(Provided material Opens)

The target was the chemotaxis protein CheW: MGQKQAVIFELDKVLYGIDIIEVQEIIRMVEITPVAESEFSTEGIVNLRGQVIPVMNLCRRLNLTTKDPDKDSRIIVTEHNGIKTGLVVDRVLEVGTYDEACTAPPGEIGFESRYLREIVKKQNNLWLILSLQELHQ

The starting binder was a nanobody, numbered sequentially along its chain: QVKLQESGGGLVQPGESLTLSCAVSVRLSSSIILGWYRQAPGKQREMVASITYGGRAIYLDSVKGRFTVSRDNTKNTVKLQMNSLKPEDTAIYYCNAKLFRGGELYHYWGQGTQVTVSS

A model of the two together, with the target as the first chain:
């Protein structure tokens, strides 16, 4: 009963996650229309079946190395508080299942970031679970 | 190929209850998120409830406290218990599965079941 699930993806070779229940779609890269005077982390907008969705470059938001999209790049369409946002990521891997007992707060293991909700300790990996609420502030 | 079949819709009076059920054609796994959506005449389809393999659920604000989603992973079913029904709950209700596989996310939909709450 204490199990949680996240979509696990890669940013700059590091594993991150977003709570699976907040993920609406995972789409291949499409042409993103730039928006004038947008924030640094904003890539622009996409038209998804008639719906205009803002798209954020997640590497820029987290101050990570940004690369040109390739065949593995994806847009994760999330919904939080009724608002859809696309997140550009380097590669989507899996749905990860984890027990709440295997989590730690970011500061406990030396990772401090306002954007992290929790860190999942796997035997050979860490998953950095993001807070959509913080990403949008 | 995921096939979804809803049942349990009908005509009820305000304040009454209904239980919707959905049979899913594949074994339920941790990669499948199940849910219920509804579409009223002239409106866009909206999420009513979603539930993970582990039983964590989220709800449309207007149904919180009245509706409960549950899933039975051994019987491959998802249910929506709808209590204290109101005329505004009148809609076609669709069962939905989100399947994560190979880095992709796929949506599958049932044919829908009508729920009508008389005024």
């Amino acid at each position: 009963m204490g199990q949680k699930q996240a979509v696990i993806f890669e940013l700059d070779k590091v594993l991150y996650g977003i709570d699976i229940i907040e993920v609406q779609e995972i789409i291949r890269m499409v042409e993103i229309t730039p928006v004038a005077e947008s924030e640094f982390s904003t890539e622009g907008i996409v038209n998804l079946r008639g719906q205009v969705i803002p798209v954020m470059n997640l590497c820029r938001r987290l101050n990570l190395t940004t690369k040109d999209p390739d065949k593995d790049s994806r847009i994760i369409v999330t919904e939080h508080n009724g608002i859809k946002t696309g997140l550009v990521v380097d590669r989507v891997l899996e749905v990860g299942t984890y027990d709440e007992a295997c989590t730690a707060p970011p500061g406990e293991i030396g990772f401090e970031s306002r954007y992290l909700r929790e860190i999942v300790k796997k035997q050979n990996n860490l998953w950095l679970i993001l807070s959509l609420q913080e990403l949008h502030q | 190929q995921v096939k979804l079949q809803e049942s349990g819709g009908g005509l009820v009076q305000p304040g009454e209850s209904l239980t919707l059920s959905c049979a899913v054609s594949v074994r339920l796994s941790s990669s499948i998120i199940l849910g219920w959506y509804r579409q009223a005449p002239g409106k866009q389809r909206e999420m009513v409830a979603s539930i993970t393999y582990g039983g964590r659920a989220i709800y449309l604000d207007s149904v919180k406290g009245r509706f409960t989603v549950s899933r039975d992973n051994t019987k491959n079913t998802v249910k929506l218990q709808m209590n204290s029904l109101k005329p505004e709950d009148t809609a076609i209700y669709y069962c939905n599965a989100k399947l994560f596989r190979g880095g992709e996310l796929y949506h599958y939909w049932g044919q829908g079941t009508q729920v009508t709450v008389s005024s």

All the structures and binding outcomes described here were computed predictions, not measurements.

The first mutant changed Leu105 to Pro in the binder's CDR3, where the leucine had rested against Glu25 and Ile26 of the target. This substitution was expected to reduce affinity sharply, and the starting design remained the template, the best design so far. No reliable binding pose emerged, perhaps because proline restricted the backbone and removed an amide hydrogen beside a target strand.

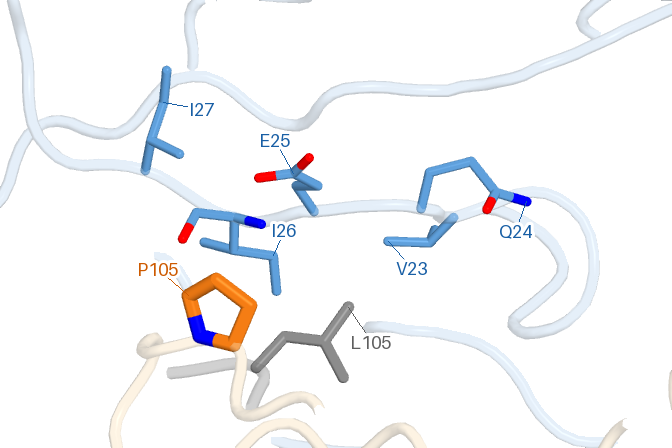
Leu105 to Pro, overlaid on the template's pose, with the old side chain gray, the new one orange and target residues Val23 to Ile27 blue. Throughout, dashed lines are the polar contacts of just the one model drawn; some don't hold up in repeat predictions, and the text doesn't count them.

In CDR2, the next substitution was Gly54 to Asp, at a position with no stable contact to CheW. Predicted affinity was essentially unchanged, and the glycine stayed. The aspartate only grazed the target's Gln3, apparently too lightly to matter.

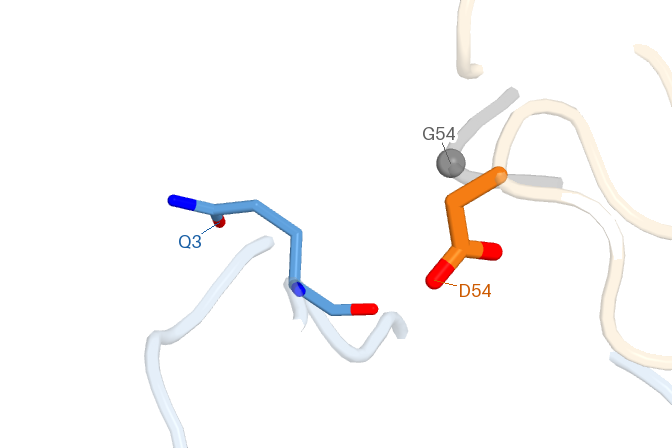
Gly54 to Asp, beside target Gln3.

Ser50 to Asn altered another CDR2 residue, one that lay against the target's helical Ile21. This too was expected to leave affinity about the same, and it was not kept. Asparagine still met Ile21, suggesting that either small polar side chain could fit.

(Provided material Closes)
(Provided material Opens)

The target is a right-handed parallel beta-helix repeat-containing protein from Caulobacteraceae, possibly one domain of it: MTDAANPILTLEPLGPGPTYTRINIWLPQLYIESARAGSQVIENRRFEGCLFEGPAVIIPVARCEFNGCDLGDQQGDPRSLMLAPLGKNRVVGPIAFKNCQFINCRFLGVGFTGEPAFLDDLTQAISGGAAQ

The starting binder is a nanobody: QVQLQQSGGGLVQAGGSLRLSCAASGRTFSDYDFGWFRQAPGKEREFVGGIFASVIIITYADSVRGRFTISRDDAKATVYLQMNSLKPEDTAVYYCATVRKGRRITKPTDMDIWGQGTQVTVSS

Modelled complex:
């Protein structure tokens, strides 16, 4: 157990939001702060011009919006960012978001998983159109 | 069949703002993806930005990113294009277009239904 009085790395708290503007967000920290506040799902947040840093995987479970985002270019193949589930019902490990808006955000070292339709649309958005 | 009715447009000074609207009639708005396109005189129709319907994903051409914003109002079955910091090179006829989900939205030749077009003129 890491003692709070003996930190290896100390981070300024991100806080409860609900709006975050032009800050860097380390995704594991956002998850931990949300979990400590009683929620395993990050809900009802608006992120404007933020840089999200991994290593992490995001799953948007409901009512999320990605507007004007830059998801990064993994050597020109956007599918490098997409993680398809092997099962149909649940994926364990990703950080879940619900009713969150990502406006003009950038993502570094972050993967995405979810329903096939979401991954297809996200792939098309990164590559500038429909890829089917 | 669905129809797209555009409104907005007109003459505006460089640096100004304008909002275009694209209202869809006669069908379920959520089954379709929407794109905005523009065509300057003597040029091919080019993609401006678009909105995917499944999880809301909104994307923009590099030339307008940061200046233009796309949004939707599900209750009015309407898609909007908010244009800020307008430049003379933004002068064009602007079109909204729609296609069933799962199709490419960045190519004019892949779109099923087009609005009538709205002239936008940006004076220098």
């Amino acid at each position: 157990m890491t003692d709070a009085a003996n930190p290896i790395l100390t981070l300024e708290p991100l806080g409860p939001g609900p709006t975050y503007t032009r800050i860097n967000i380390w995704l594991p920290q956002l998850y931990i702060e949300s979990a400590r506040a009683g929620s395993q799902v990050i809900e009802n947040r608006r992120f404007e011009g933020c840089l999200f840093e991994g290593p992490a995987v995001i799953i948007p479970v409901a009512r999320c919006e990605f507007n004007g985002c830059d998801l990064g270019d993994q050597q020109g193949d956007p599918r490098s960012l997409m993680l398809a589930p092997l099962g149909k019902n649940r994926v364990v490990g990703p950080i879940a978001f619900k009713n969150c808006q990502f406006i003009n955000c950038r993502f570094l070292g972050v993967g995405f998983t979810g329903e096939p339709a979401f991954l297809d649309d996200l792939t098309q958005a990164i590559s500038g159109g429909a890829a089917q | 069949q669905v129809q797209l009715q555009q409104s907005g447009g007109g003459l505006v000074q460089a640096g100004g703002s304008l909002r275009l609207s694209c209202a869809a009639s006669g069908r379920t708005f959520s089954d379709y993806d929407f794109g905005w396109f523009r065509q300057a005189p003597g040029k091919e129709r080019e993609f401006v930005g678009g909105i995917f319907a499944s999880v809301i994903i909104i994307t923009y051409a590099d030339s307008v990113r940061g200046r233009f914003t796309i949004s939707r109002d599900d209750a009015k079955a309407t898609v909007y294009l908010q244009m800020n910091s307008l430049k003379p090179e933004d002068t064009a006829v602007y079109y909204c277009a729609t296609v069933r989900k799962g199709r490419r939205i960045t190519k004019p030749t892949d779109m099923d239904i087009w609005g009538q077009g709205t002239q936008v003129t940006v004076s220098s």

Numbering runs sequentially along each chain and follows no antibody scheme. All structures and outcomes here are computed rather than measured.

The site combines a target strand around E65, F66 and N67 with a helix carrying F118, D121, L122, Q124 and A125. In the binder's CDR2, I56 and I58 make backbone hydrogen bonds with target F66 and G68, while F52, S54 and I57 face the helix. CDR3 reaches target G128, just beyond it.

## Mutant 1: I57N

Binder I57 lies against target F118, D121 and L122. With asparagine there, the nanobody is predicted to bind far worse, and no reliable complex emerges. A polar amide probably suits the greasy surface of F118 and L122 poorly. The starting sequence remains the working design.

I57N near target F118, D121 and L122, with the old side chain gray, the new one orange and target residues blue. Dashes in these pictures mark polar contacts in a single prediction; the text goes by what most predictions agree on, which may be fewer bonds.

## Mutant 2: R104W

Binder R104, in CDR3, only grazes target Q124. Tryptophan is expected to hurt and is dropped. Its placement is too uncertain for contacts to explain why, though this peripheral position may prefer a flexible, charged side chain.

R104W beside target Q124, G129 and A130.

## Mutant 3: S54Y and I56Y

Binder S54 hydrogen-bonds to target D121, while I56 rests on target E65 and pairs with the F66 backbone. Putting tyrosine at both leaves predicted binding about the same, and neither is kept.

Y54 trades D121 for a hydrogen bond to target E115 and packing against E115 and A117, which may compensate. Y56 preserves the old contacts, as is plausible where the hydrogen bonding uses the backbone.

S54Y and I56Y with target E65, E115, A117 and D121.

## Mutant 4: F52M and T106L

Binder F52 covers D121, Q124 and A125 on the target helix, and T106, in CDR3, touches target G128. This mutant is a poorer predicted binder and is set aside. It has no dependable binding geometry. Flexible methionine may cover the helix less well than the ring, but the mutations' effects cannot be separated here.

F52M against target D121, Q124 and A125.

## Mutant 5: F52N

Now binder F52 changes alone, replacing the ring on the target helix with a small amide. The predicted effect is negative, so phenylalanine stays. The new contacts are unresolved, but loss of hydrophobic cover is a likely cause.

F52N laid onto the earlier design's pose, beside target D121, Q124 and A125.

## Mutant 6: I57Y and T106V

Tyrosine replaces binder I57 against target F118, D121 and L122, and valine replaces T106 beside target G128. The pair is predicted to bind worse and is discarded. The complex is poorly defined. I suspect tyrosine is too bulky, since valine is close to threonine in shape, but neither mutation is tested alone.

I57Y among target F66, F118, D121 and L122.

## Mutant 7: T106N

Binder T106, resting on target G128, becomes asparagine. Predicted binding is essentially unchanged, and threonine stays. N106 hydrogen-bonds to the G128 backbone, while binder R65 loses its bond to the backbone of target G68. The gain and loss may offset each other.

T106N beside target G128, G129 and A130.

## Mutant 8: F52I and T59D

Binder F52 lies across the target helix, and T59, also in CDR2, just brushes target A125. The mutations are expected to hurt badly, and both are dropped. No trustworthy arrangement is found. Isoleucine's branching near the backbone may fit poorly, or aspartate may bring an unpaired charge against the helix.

(Provided material Closes)

» **Task goal**: Starting at the line above that holds "The target was" and ending at the line that holds "A model of the", transcribe each line exactly and include no other lines.

» **Task response**:
The target was the chemotaxis protein CheW: MGQKQAVIFELDKVLYGIDIIEVQEIIRMVEITPVAESEFSTEGIVNLRGQVIPVMNLCRRLNLTTKDPDKDSRIIVTEHNGIKTGLVVDRVLEVGTYDEACTAPPGEIGFESRYLREIVKKQNNLWLILSLQELHQ

The starting binder was a nanobody, numbered sequentially along its chain: QVKLQESGGGLVQPGESLTLSCAVSVRLSSSIILGWYRQAPGKQREMVASITYGGRAIYLDSVKGRFTVSRDNTKNTVKLQMNSLKPEDTAIYYCNAKLFRGGELYHYWGQGTQVTVSS

A model of the two together, with the target as the first chain:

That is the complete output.